Roma e Juve scelgono il Frecciarossa. A Montezemolo resta la Fiorentina

La battaglia dell'alta velocità sfreccia pure sui campi di calcio. Da qualche anno i club hanno rotto gli indugi, scegliendo il treno per trasferte solitamente affrontate in pullman o aereo. Costi...

La battaglia dell’alta velocità sfreccia pure sui campi di calcio. Da qualche anno i club hanno rotto gli indugi, scegliendo il treno per trasferte solitamente affrontate in pullman o aereo. Costi, tempi e nuove tecnologie impongono cambiamenti. Capita così di vedere calciatori e staff tecnici pascolare tra i binari delle stazioni di Roma, Napoli, Firenze e Milano. Scortati dalla PolFer, presi d’assalto dai tifosi.
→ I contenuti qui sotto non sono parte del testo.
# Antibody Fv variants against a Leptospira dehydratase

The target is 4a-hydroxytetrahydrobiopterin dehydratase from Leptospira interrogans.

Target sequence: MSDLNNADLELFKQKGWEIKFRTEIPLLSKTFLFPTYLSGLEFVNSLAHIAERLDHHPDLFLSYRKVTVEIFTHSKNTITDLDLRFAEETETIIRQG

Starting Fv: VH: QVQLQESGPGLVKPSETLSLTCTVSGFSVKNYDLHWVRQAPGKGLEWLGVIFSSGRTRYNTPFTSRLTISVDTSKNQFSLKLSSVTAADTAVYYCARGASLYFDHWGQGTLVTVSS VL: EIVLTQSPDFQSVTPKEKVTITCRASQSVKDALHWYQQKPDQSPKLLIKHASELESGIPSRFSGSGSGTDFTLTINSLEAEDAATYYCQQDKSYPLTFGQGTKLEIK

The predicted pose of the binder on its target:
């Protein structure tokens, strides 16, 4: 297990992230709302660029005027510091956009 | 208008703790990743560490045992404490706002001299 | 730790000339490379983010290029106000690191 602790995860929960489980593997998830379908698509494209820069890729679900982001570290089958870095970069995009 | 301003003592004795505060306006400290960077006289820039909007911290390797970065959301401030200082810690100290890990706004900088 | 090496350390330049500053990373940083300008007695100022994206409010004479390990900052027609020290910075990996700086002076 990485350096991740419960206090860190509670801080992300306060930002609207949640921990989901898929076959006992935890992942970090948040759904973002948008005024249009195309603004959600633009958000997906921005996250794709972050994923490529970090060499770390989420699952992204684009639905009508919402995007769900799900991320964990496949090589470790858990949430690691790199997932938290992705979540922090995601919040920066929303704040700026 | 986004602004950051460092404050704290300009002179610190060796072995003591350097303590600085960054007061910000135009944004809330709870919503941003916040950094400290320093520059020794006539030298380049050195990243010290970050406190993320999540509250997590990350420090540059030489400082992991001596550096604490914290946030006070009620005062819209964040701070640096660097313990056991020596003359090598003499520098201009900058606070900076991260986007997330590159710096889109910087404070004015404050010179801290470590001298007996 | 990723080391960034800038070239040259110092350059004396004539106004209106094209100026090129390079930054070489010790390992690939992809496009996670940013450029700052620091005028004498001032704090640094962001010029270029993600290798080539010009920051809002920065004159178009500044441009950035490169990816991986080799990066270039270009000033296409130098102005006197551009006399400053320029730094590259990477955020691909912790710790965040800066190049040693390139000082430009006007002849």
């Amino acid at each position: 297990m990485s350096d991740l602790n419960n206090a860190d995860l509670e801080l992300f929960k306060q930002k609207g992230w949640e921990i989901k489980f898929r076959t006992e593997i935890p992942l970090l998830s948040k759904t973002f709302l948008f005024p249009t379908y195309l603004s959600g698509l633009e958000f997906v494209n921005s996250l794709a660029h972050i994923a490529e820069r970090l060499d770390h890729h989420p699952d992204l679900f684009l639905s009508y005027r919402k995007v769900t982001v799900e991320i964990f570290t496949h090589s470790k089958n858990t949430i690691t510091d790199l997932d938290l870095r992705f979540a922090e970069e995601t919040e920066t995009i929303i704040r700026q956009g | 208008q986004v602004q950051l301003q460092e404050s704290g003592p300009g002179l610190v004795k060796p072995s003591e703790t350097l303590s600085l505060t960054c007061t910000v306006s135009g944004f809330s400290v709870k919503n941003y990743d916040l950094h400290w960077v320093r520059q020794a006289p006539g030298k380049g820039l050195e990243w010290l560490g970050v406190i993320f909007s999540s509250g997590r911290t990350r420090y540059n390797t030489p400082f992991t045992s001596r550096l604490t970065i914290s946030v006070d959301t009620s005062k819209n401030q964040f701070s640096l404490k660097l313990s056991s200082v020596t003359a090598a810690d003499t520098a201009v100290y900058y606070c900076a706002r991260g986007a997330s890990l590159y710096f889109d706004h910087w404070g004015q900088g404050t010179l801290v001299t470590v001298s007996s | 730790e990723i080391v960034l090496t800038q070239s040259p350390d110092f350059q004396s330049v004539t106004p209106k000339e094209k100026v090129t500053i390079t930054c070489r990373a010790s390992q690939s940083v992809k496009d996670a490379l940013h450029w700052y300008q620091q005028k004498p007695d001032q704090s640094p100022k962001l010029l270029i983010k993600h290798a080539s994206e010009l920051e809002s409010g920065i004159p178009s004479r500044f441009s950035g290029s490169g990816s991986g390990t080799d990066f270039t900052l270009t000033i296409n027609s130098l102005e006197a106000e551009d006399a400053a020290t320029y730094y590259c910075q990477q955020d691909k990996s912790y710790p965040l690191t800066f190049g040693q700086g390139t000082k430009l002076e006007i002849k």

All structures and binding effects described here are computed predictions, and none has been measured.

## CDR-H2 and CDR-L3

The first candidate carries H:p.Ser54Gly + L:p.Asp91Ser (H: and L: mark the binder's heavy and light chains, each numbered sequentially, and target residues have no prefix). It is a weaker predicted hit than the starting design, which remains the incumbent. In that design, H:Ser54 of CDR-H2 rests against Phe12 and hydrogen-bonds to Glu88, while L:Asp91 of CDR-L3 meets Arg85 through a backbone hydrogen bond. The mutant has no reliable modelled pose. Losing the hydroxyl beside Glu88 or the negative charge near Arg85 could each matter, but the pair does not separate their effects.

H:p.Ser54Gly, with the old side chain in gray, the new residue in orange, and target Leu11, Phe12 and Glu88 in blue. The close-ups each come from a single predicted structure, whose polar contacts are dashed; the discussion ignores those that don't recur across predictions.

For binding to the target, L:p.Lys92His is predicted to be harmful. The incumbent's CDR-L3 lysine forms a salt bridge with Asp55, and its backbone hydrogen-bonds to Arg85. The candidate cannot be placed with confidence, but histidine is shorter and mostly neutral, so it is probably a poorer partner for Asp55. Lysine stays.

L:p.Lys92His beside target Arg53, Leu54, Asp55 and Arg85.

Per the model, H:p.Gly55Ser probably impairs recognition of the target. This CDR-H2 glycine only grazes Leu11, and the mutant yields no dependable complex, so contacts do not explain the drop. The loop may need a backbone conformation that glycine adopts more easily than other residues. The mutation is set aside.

Qualche mese fa, su Youtube, LaFrecciaTV documentava una trasferta del Milan a bordo del Frecciarossa, con tanto di interviste ad Allegri e Galliani. Nei giorni scorsi la Nazionale di calcio ha viaggiato su due vagoni riservati a bordo di un treno alta velocità tra Firenze e Milano.

Quest’anno la pratica è stata messa nero su bianco: Roma e Juventus (ma nelle ultime ore anche il Milan) hanno siglato un accordo con Trenitalia per l’utilizzo del Frecciarossa come “treno ufficiale” per la stagione 2012-2013. In ambo i casi l’intesa prevede per le Ferrovie diritti di visibilità allo stadio e sui siti internet dei club.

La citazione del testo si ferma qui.